Using the anti-corrosion agent of Example 8, the dependency of the Chromium leaching from the drying temperature and a subsequent one Exposure determined. For exposure, the test sheets were covered with the Dried up anti-corrosion agent in October in Düsseldorf for each Exposed to daylight for 2 weeks. The determined values of the Chromium leaching is shown in Table 4. It can be assumed that the exposure time by strong artificial light or UV light sources clearly can be lowered.

Paint adhesion

On sheets made of EG, which are treated with the anti-corrosion agent according to Example 8 were coated, the adhesion of an applied lacquer layer was checked. On the one hand, only one top coat, on the other hand a primer and a Apply top coat to the layer of anti-corrosion agent. The results The liability test shows that the primer has no significant additional Brings effect. The function of the primer can therefore be different from that of the invention Corrosion protection agents are taken over.  

Table 1 (continued)

Corrosion protection agents according to the invention (composition in% by weight)

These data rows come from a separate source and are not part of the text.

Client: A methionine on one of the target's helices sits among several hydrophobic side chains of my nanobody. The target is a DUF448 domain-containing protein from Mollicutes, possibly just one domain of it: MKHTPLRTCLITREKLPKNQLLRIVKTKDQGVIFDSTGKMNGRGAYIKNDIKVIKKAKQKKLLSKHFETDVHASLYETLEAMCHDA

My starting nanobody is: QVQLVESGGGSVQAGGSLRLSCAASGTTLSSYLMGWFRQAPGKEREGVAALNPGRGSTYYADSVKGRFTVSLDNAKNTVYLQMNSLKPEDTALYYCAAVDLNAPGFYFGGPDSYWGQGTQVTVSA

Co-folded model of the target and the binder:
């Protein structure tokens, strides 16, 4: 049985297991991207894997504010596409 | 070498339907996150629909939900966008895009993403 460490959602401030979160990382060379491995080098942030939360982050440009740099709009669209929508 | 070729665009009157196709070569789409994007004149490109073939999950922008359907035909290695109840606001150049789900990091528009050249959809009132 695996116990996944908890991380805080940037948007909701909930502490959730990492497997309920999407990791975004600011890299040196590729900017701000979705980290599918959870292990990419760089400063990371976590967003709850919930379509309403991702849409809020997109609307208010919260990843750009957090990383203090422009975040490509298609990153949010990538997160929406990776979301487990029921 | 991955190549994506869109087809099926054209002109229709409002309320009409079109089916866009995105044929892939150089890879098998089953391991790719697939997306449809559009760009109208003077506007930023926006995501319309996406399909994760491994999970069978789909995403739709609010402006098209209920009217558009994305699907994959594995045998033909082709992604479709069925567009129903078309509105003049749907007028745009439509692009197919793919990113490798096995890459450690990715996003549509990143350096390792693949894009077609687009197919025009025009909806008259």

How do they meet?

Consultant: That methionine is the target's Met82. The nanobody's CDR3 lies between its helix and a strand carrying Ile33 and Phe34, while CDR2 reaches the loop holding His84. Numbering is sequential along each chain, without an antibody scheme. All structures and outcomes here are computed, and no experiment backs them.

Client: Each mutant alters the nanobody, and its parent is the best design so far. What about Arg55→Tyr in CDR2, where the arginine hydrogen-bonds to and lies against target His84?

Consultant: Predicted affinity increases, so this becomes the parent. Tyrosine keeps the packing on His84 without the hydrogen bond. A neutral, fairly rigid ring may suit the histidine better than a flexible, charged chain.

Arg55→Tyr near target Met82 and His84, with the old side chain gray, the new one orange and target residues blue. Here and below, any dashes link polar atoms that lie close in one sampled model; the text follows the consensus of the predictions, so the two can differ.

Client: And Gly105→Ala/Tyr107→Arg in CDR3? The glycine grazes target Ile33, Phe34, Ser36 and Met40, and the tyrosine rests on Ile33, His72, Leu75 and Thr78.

Table 2 Corrosion protection results after x hours of salt spray test according to DIN 5002155; Evaluation of 3 test sheets (electrolytically galvanized steel)

Rating scale:
1 = up to 0.05% white rust
2 = 0.05 to 0.5% white rust
3 = 0.5 to 1% white rust
4 = 1 to 10% white rust
5 = 10 to 50% white rust

Comparison: commercial chromating (Granodine® 1415, Henkel Surface Technologies)

Table 3

Chrome leaching

Table 4

Chromium leaching as a function of drying temperature and exposure (light = 2 weeks storage in daylight); Corrosion protection agent according to Example 8

Table 5

Paint adhesion on ground floor, coated with corrosion protection agent according to example 8

Claims (10)

1. Corrosion protection agent containing water and

• a) 2 to 10 g / l Cr (VI),
• b) 1 to 10 g / l Cr (III),
• c) 5 to 50 g / l phosphoric acid,
• d) 5 to 50 g / l of a conductivity pigment,
• e) 50 to 200 g / l of an organic film former and
• e) 0 to 200 g / l of other active ingredients or auxiliaries.

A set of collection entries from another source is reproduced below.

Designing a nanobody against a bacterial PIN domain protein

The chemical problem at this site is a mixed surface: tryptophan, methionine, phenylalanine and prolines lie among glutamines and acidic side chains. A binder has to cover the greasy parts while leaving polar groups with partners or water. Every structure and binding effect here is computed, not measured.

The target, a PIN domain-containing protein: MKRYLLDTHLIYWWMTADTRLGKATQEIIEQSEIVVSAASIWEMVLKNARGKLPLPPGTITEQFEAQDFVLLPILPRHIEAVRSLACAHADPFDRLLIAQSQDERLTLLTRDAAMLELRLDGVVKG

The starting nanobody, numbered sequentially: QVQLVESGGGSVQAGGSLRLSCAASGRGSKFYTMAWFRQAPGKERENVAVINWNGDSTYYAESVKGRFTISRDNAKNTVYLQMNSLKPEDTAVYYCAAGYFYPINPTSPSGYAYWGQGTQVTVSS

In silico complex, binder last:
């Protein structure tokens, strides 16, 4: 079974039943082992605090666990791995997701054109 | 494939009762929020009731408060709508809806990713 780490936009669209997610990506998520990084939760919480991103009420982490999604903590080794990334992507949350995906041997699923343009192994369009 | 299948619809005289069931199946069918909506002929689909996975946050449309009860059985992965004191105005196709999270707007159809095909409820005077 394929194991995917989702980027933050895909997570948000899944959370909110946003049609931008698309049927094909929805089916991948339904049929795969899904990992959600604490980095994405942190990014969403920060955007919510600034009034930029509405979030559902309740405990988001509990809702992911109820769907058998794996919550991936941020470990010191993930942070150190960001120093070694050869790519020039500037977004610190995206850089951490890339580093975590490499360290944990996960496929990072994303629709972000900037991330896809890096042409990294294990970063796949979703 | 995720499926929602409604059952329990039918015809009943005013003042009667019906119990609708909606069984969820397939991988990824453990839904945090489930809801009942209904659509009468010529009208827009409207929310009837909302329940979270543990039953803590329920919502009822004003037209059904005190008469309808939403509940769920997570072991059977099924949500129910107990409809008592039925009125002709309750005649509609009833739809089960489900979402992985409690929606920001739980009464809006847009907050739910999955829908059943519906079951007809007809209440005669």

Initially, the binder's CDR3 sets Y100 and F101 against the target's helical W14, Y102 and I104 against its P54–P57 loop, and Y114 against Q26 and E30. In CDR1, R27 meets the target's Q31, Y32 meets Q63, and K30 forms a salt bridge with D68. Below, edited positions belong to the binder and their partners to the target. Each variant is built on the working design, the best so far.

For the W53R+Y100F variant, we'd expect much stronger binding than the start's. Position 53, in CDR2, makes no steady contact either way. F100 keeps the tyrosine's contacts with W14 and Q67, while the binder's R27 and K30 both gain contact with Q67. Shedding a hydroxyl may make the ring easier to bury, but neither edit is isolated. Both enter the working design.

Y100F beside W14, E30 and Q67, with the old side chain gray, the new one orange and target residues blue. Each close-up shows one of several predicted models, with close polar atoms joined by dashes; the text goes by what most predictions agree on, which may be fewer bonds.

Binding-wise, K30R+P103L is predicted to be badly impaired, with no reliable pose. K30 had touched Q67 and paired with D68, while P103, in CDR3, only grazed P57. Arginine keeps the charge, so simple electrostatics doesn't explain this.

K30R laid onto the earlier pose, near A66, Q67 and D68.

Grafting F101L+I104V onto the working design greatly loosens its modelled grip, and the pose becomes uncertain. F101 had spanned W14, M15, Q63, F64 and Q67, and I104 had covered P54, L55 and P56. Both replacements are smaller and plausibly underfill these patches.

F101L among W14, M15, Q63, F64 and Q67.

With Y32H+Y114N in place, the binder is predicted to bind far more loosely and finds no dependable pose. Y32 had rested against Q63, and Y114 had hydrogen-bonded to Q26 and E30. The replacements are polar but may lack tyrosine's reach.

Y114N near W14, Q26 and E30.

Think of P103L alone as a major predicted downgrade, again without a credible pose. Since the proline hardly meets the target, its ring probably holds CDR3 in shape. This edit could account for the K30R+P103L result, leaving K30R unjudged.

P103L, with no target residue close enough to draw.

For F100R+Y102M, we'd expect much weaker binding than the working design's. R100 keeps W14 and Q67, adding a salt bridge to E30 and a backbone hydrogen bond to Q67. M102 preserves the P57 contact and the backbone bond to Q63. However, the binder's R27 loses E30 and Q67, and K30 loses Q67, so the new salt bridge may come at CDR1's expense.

2. Corrosion protection agent according to claim 1, characterized in that the Conductivity pigment is selected from carbon black, graphite, molybdenum sulfide, doped barium sulfate and iron phosphide. 3. Corrosion protection agent according to one or both of claims 1 and 2, characterized in that the organic film former is selected from Epoxy resins, polyurethane resins and polymers or copolymers of Styrene, butadiene, acrylic acid, methacrylic acid and / or maleic acid, and the Esters of these acids. 4. Corrosion protection agent according to claim 3, characterized in that the organic film formers a copolymer of esters of acrylic acid and / or Represents methacrylic acid with alcohols with 1 to 6 carbon atoms. 5. Corrosion protection agent according to one or more of claims 1 to 4 characterized in that it is an additional 0.5 to 50 g / l as an active ingredient Contains polyethylene wax. 6. Corrosion protection agent according to one or more of claims 1 to 5, characterized in that it is an additional active ingredient additionally 1 to 50 g / l  a diol or polyol or ether or ester thereof. 7. Corrosion protection agent according to one or more of claims 1 to 6, characterized in that it has a pH in the range of 1 to 5 having. 8. Process for the corrosion protection treatment of surfaces of galvanized or alloy galvanized steel or of aluminum or its Alloys, characterized in that the surfaces for a Time in the range of 2 to 60 seconds with an anti-corrosion agent according to one or more of claims 1 to 7 and then at a substrate temperature in the range of 50 to 180 ° C dries. 9. The method according to claim 8, characterized in that a dry layer of 0.5 to 5 g / m ^{2 is} produced on the surface. 10. The method according to one or both of claims 8 and 9, characterized characterized in that the surfaces after the anti-corrosion Exposure to light or UV radiation.